Eles permaneceram parados enquanto uma grande medusa de cristal surgiu. As pessoas atraídas por elas abriram suas bocas e seus gritos de terror seriam ouvidos se não fosse pela providencial deficiência auditiva, suas almas começaram a subir e encher o ar como se fossem névoa carregando rostos efêmeros e apavorados antes de serem dissolvidos e sugados pela criatura.
Todos correram, Cássio puxou a roupa de Deborah mas está permaneceu impassível e gesticulou para o menino.
“Não podemos nos esconder sempre.” – foi o que ela disse levantando a pistola que tomou do policial e mirando a criatura.
Ela nunca havia dado um tiro na vida, seria a primeira vez.
Mesmo tremendo ela fez pontaria e puxou o gatilho. Ela sentiu o tranco da arma, mas não ouviu a explosão do disparo e nem o brado de desespero e dor emitido pela criatura que mais uma vez tremeu sues tentáculos, agora de agonia, antes de despencar no chão e se estilhaçar como vidro.
O que se viu a seguir foi um espetáculo surreal. Os restos da criatura brilharam tanto a ponto de doer os olhos, um turbilhão de cores saia de seu interior enquanto vários espectros sobre a forma de espirais de fumaça deixavam sua carcaça.
Cássio olhou para tudo aquilo e reconheceu entre os espectros duas faces distorcidas, mas aparentemente aliviadas, ele não sabia, mas eram Carine e seu pai, agora juntos e finalmente livres.
Ao mesmo tempo em que aqueles espíritos cativos conheciam a liberdade os corpos abandonados caiam ao chão e seus olhos readquiriam o aspecto de antes, porém não refletiam nada além da ausência de vida. Eles estavam mortos.
Deborah percebeu duas novas sombras se aproximarem, duas medusas que tentavam desesperadamente recolher as almas que escapavam. A moça atirou de novo e o mesmo espetáculo se repetiu, apesar de assustadores aqueles seres eram frágeis e fáceis de matar.
O menino observava tudo e ria, um sorriso de vitória e vingança. Logo as outros pessoas que correram reapareceram.
“Podemos vencê-los. Podemos vencê-los.” – eram o que todos diziam em sua linguagem de sinais.

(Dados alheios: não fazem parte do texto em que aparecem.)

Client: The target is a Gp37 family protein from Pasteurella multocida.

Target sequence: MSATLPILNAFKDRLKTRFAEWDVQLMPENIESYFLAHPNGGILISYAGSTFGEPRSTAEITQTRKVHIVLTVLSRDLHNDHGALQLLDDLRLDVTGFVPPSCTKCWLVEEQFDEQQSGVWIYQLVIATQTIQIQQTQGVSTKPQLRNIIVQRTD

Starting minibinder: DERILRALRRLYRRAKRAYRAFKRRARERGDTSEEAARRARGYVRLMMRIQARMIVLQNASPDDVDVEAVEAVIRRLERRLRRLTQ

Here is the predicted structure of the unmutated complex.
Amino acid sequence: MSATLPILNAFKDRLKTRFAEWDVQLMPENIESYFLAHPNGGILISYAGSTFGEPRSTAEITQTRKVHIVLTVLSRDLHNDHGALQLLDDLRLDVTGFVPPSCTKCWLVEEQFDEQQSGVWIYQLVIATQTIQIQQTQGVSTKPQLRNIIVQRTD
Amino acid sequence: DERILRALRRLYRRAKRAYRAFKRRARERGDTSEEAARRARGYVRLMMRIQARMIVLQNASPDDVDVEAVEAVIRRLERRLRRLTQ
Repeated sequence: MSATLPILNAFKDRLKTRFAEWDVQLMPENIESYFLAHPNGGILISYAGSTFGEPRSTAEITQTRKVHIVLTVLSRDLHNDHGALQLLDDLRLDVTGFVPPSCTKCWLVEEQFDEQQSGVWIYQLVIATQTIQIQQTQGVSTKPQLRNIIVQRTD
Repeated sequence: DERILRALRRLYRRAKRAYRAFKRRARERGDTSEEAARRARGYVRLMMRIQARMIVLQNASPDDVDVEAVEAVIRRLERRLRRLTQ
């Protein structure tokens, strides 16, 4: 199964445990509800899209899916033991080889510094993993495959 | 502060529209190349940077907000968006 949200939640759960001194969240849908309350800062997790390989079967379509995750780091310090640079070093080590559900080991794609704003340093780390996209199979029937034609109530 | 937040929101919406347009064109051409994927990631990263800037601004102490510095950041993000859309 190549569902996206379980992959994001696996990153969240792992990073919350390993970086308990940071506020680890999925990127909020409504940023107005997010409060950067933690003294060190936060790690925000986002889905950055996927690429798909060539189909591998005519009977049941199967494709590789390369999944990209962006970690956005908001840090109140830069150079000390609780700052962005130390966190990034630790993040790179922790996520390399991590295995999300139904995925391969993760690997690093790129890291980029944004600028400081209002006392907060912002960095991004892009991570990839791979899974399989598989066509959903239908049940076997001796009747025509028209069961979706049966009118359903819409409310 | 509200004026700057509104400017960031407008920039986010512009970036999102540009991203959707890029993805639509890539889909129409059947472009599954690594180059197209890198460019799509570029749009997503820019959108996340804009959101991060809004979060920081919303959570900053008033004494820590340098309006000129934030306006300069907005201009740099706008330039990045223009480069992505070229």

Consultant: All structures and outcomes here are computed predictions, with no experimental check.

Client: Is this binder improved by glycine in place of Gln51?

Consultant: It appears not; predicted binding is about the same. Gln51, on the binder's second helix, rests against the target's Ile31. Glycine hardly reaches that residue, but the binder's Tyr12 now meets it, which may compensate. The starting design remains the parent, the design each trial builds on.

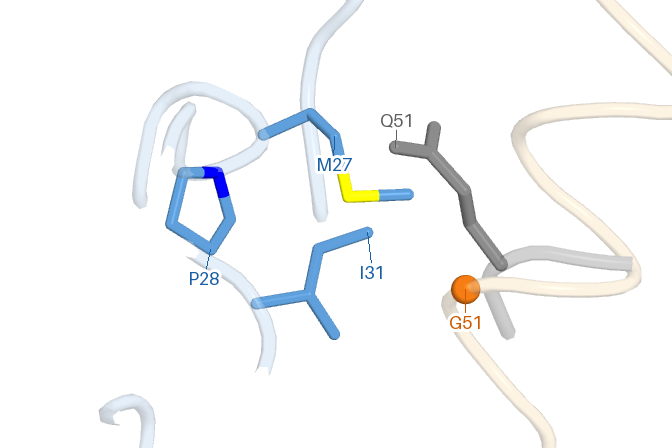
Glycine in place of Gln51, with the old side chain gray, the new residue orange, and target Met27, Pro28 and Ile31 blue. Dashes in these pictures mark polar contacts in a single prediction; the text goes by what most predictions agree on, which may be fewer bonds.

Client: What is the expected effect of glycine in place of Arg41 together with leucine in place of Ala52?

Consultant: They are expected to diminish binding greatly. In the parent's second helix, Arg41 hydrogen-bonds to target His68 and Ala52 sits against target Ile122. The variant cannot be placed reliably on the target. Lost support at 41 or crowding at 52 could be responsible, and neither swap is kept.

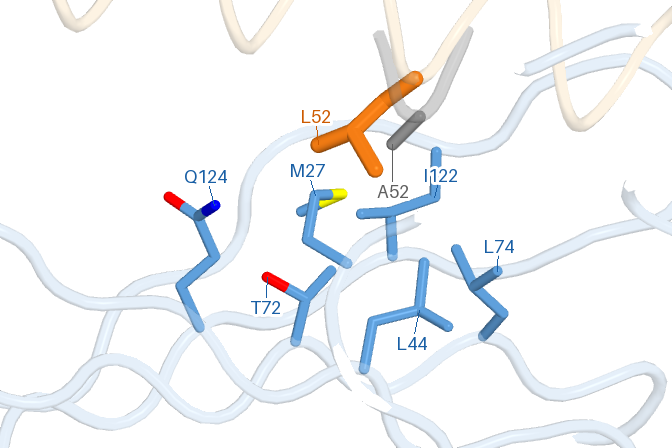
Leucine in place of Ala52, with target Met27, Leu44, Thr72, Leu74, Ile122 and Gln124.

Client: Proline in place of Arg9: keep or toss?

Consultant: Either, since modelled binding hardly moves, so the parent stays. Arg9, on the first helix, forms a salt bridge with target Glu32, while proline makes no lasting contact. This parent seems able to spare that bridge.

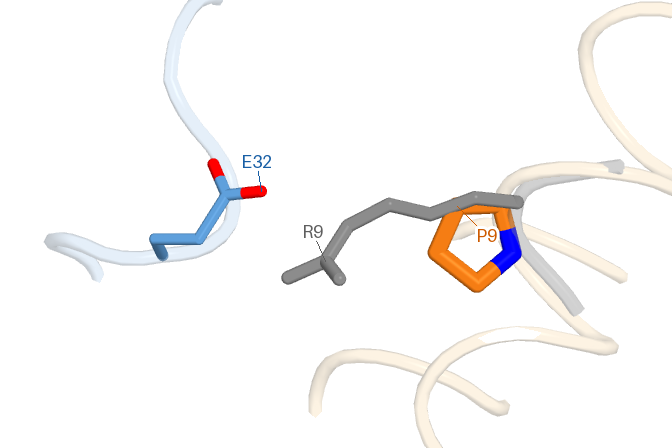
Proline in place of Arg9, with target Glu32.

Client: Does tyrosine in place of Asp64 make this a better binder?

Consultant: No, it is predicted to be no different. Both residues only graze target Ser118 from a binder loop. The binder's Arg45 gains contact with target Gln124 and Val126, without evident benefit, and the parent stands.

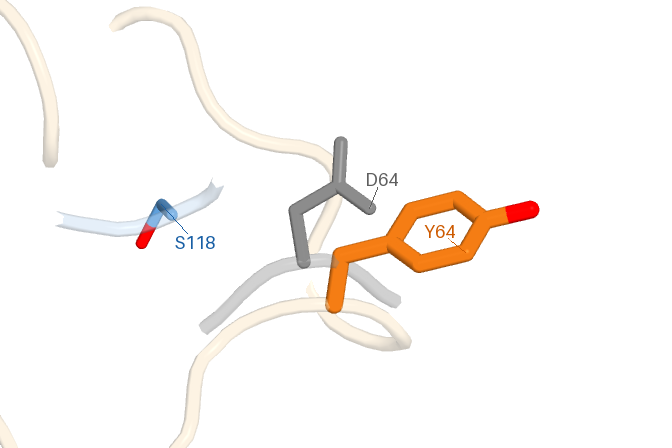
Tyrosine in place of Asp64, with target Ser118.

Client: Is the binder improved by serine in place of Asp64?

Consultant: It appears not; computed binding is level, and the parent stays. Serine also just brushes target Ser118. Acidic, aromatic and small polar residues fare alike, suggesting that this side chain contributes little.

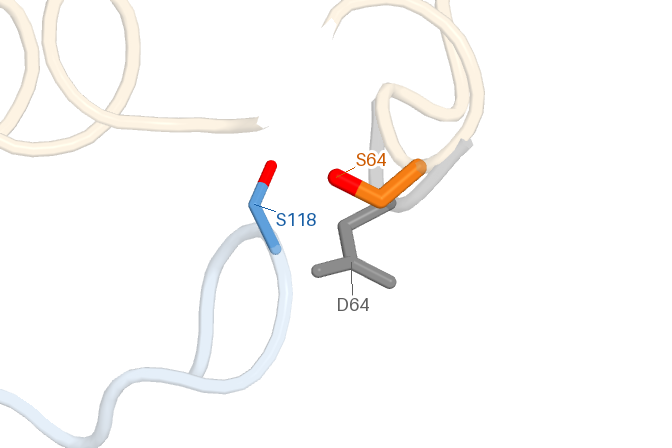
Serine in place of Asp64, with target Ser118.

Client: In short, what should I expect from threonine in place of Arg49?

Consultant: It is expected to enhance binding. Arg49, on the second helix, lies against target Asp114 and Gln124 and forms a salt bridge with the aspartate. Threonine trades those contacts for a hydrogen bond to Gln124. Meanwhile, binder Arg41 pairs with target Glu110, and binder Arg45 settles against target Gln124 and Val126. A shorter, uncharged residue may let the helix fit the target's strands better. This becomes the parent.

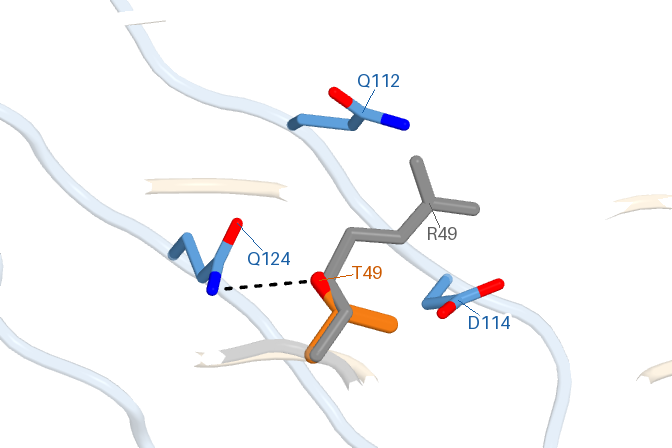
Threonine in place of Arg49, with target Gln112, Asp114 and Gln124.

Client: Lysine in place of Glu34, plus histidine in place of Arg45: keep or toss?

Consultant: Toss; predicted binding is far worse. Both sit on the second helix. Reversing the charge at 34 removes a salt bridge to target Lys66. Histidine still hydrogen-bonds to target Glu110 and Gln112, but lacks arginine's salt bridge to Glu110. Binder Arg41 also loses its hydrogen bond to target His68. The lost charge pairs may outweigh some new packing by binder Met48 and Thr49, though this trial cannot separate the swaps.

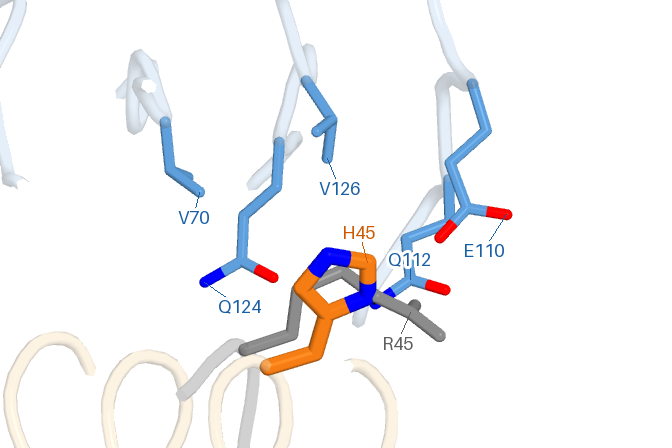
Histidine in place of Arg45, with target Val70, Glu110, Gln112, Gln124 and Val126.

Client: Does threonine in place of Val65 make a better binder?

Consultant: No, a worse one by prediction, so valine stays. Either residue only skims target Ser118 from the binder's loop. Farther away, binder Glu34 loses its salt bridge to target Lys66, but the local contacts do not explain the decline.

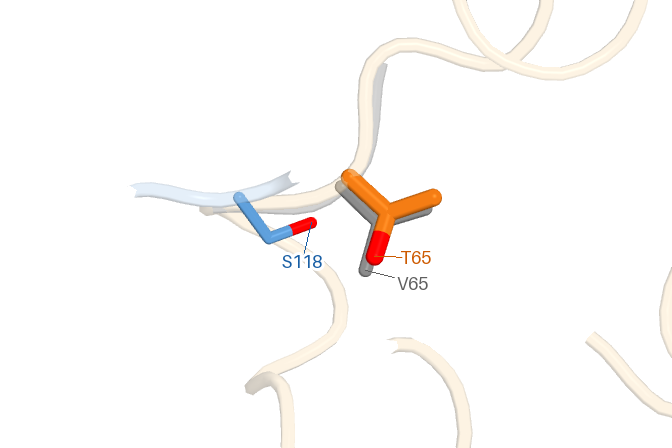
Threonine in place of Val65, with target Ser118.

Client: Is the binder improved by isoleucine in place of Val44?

Deborah e Cássio seguiram com o grupo. Uma pequena resistência foi formada naquela cidade e no mundo todo histórias semelhantes eram repetidas. Aqueles que não ouviam a música tiveram uma chance, mas bilhões foram levados até finalmente os estranhos invasores terminarem sua pilhagem de almas e abandonarem o planeta, deixando para trás um mundo de sobreviventes, mas dominado pelo silêncio.